GLOSSE: Er ist wieder da

Heinz-Christian Strache hat die Nase von der Politik noch nicht voll.

Der ehemalige FPÖ-Chef Heinz-Christian Strache
Der ehemalige FPÖ-Chef Heinz-Christian Strache, bemüht sich jetzt um ein Mandat im Wiener Gemeinderat. Foto: Herbert Neubauer (APA)

Politik ist eine starke Droge, und Heinz-Christian Strache kann einfach nicht von ihr lassen. Nach dem Ibiza-Skandal, den er zur „b'soffnen G'schicht“ kleinzureden suchte, nach dem unrühmlichen Abgang als Österreichs Vizekanzler und FPÖ-Parteichef, nach allem Hickhack mit den einstigen Genossen, pardon, „Freunden“, da hätte man meinen können, Strache habe die Nase gestrichen voll. Bevor ihn seine einstigen Höflinge und Claqueure mit nassen Fetzen davonjagen konnten, erklärte er den Ausstieg aus der Politik. Aber es ist wie mit dem Krokodil im Kasperltheater. Und wie mit seinem einstigen Mentor und späteren Feind Jörg Haider, der einst auch sprach „bin schon weg“ – und rasch wieder da war.
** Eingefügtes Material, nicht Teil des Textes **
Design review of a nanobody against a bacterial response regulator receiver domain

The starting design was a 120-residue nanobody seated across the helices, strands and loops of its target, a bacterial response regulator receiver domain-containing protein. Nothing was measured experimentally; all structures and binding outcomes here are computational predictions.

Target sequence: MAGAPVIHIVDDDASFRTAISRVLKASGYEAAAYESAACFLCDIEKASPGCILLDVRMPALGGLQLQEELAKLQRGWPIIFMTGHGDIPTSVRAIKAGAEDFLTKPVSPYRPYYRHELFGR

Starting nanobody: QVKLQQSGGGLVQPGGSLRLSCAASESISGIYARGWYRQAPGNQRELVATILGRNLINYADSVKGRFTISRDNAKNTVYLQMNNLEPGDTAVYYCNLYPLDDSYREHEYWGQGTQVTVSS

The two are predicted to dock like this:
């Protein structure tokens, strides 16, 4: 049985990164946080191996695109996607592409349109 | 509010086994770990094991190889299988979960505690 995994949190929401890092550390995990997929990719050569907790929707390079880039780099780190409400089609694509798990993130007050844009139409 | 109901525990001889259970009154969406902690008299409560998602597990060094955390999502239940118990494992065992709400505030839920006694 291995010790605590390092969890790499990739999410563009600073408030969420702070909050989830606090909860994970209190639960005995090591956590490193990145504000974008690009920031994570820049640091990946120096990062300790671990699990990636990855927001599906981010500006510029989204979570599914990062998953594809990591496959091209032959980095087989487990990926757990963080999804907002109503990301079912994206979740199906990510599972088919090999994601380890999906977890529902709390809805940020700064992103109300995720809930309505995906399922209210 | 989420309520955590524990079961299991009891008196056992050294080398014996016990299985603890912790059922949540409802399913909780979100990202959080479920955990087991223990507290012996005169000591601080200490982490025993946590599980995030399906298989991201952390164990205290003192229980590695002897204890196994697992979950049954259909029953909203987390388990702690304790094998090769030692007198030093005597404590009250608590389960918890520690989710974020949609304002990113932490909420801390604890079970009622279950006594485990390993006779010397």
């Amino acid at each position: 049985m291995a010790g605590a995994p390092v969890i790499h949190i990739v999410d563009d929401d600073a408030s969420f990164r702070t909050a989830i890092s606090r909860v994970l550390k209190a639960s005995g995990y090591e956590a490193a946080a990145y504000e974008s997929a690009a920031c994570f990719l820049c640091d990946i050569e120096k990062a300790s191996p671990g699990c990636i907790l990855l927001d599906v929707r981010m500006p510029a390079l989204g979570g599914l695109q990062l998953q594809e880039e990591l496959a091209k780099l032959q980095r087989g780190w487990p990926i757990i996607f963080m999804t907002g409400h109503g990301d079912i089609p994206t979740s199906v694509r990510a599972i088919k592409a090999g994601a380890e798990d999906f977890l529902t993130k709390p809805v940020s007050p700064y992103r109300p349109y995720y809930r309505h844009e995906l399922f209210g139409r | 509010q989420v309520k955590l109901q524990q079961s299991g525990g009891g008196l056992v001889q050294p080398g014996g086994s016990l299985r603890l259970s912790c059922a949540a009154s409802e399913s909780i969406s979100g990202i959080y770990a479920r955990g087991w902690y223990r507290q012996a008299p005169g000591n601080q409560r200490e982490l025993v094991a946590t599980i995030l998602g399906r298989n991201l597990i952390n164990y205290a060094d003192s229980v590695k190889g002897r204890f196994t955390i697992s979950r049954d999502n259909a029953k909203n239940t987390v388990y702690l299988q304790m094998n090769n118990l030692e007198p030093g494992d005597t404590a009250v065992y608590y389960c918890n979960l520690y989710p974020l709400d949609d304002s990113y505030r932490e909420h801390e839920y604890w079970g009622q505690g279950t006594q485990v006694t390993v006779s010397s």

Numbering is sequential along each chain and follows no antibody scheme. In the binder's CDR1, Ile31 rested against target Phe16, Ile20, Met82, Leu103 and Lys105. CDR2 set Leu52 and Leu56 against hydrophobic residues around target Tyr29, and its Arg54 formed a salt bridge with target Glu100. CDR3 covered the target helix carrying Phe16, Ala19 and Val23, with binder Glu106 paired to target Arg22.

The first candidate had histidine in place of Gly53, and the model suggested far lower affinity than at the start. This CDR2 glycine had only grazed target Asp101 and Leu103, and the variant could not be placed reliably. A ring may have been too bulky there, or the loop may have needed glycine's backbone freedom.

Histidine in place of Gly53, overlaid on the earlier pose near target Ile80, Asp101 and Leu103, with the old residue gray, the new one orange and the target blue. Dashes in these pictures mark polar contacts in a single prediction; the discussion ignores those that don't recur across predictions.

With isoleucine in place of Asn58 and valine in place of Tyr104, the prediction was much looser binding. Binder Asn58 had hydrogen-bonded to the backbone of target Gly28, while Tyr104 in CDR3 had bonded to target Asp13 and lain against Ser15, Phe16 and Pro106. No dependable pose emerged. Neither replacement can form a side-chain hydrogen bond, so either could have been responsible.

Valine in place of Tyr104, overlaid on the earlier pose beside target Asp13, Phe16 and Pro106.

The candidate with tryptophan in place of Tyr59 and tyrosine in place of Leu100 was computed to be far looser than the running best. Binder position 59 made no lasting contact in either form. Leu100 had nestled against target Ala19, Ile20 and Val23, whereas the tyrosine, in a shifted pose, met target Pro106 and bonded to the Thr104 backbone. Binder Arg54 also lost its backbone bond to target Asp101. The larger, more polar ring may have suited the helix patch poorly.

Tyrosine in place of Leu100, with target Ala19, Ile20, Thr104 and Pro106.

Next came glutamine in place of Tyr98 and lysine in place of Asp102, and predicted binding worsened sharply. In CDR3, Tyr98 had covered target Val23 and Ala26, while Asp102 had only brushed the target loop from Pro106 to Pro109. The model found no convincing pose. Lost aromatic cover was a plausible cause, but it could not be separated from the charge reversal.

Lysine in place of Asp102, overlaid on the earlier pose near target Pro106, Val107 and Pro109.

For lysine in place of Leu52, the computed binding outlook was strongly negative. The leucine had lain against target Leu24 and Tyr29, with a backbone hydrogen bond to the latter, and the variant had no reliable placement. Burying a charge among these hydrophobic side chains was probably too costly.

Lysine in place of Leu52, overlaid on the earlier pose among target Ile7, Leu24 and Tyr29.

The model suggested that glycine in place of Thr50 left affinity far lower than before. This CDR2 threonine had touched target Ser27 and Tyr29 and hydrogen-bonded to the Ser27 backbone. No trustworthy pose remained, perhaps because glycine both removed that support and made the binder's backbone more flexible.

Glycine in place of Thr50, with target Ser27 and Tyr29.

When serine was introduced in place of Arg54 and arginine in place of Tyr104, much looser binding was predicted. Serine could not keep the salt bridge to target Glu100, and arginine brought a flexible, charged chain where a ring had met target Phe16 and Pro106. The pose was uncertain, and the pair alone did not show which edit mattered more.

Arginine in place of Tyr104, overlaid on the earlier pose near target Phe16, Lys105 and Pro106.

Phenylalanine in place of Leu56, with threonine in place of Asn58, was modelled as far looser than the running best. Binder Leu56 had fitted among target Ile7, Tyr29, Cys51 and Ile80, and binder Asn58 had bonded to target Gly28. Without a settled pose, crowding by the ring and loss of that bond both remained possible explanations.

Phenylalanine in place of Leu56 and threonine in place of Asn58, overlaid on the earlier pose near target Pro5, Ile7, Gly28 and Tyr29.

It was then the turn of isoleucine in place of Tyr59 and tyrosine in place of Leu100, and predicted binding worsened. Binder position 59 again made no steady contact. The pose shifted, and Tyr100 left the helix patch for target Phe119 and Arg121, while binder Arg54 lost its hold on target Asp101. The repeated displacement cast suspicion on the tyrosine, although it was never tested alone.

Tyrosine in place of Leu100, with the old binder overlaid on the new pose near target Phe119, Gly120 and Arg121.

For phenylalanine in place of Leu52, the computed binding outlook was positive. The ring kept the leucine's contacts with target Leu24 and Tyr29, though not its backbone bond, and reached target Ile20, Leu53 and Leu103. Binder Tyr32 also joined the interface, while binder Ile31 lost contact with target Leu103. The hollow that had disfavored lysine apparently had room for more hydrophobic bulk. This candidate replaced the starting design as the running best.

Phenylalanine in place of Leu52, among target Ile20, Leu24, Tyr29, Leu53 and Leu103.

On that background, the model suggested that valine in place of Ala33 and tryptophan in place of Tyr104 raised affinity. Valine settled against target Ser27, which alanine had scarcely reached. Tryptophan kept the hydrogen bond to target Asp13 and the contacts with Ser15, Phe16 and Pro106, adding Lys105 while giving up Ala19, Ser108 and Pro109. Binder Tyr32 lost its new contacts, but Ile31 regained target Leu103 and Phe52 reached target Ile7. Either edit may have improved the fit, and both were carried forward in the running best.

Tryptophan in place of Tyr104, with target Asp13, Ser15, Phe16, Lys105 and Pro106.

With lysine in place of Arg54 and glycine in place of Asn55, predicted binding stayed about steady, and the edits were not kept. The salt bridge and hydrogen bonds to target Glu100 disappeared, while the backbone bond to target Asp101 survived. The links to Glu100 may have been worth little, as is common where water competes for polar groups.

Nun also tritt Strache gegen den roten Bürgermeister in den Ring. Als Kandidat einer FPÖ-Abspaltung, die ohne ihn nicht einmal unter dem Mikroskop erkennbar wäre. Mit seiner Hilfe, seinem Charisma und dem Rest seiner durch keinen noch so schmutzigen Skandal erschütterbaren Fans wird das DAÖ schon in den Gemeinderat kommen... Tolle Karriere: vom Vizekanzler zum Gemeinderat! Politik ist nicht nur eine starke Droge. Sie vernebelt auch die Sinne.